§ About this exercise: For this exercise, reproduce the entries below exactly, but only from the line containing "A: No, a far" through the line containing "# A nanobody", both included.

§ Data under study:
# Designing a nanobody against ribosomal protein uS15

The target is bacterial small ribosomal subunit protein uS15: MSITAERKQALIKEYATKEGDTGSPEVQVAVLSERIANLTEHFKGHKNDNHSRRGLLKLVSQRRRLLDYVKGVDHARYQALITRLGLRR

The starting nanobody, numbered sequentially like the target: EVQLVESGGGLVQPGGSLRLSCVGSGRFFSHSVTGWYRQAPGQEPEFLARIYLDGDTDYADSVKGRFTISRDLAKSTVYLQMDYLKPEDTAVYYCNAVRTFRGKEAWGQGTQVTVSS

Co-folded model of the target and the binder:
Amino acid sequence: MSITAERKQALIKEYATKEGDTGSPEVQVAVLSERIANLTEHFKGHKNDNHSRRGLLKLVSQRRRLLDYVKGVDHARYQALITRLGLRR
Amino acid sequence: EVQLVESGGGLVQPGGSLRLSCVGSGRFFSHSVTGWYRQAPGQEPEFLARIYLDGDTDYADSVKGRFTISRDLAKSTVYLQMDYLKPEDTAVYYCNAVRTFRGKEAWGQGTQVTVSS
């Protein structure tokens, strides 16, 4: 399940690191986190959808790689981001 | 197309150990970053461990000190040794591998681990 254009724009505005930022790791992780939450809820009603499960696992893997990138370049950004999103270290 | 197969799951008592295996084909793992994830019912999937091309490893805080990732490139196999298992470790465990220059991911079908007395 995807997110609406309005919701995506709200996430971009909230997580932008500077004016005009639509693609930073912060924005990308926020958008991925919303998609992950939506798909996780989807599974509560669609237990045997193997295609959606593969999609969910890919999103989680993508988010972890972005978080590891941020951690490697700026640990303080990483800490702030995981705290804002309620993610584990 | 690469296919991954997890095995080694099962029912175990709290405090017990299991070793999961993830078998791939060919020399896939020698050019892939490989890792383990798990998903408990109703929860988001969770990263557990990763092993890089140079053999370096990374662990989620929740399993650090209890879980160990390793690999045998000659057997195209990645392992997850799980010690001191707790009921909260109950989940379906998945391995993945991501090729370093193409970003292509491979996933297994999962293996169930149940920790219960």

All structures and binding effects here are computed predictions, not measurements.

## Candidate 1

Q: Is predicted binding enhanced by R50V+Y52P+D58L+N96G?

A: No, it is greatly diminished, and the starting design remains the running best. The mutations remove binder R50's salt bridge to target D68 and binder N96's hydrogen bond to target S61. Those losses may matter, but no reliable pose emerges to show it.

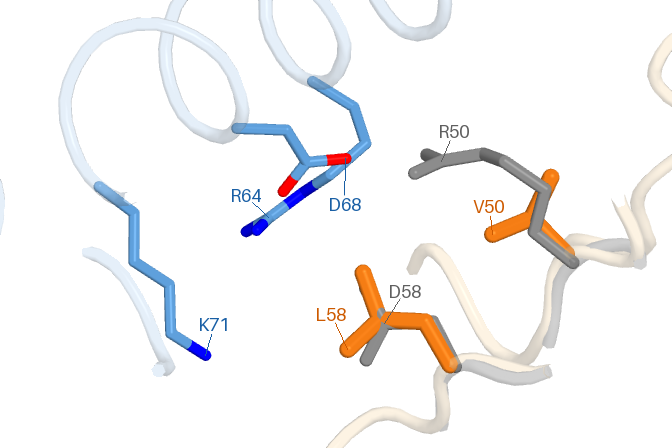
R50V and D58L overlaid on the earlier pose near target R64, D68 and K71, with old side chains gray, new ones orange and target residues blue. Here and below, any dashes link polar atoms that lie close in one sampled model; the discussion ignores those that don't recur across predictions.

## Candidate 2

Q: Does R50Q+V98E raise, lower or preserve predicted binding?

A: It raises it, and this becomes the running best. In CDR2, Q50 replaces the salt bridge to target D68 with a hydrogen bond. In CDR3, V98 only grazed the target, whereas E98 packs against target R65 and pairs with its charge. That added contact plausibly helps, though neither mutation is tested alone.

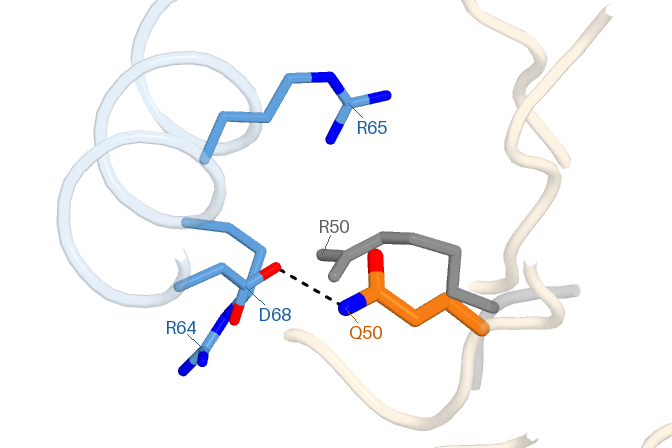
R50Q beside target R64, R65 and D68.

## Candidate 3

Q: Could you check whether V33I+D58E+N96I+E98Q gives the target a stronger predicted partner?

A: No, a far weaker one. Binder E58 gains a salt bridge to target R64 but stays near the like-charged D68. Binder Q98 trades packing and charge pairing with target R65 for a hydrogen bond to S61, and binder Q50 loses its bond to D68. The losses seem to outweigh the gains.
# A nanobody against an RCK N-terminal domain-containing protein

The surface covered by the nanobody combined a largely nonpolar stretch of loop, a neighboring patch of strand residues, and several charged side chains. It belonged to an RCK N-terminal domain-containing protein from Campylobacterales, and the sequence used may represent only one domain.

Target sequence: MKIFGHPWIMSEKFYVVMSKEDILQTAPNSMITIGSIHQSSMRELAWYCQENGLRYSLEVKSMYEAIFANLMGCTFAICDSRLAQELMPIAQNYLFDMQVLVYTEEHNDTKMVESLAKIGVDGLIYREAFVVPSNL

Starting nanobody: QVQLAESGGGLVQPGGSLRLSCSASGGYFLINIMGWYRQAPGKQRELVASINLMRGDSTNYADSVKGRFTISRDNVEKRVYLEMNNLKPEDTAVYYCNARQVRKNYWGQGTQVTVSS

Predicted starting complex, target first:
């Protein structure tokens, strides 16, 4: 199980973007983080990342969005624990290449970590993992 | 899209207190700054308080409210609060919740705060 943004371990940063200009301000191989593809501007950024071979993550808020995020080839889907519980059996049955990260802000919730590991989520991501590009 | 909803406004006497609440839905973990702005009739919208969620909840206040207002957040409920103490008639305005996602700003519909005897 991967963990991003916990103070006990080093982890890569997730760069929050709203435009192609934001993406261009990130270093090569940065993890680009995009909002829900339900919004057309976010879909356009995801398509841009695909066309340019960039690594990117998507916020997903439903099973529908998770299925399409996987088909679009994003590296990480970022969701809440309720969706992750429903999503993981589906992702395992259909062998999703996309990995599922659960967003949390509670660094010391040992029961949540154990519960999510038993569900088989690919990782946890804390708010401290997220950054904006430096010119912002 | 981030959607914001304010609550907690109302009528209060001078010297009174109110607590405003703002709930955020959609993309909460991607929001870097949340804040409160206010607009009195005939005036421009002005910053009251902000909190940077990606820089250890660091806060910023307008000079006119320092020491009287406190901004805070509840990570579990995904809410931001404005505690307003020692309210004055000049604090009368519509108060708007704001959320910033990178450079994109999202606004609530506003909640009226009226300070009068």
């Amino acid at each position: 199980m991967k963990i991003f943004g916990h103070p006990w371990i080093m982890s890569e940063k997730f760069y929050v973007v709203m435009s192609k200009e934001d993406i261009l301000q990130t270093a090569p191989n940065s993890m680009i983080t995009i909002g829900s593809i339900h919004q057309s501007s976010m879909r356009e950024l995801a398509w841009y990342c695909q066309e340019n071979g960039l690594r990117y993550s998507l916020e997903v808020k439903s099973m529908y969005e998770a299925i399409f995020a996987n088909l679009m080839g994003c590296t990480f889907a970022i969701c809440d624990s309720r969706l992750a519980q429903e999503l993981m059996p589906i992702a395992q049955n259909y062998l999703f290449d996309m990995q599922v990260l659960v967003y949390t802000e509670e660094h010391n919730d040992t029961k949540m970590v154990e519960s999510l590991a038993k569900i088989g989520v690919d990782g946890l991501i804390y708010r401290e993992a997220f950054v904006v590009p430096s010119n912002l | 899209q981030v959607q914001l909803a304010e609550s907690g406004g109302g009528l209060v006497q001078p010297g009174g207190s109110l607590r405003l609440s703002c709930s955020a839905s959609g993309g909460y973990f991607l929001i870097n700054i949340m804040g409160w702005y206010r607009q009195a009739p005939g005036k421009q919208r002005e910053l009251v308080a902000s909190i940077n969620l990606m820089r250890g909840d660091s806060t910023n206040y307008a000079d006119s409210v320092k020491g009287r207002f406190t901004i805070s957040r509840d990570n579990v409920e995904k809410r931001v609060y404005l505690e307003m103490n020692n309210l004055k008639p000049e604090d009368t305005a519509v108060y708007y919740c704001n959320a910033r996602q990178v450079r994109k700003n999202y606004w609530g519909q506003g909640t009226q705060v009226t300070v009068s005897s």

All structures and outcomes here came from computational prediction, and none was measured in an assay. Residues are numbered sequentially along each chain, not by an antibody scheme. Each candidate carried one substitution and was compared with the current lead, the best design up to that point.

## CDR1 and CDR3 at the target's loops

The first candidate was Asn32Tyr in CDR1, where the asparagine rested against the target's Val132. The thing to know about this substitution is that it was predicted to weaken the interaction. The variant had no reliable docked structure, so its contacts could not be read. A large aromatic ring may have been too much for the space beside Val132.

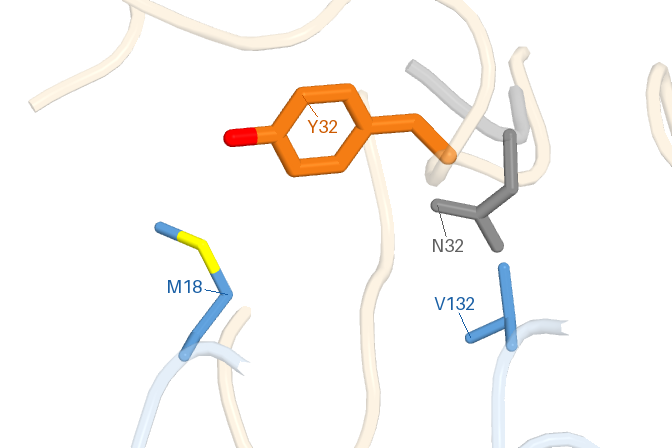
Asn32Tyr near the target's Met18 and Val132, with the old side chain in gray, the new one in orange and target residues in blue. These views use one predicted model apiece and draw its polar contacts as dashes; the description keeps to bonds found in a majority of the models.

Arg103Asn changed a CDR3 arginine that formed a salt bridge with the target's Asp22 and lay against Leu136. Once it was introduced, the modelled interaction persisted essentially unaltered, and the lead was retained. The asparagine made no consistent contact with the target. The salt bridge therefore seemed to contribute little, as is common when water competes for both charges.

§ The answer:
A: No, a far weaker one. Binder E58 gains a salt bridge to target R64 but stays near the like-charged D68. Binder Q98 trades packing and charge pairing with target R65 for a hydrogen bond to S61, and binder Q50 loses its bond to D68. The losses seem to outweigh the gains.
# A nanobody against an RCK N-terminal domain-containing protein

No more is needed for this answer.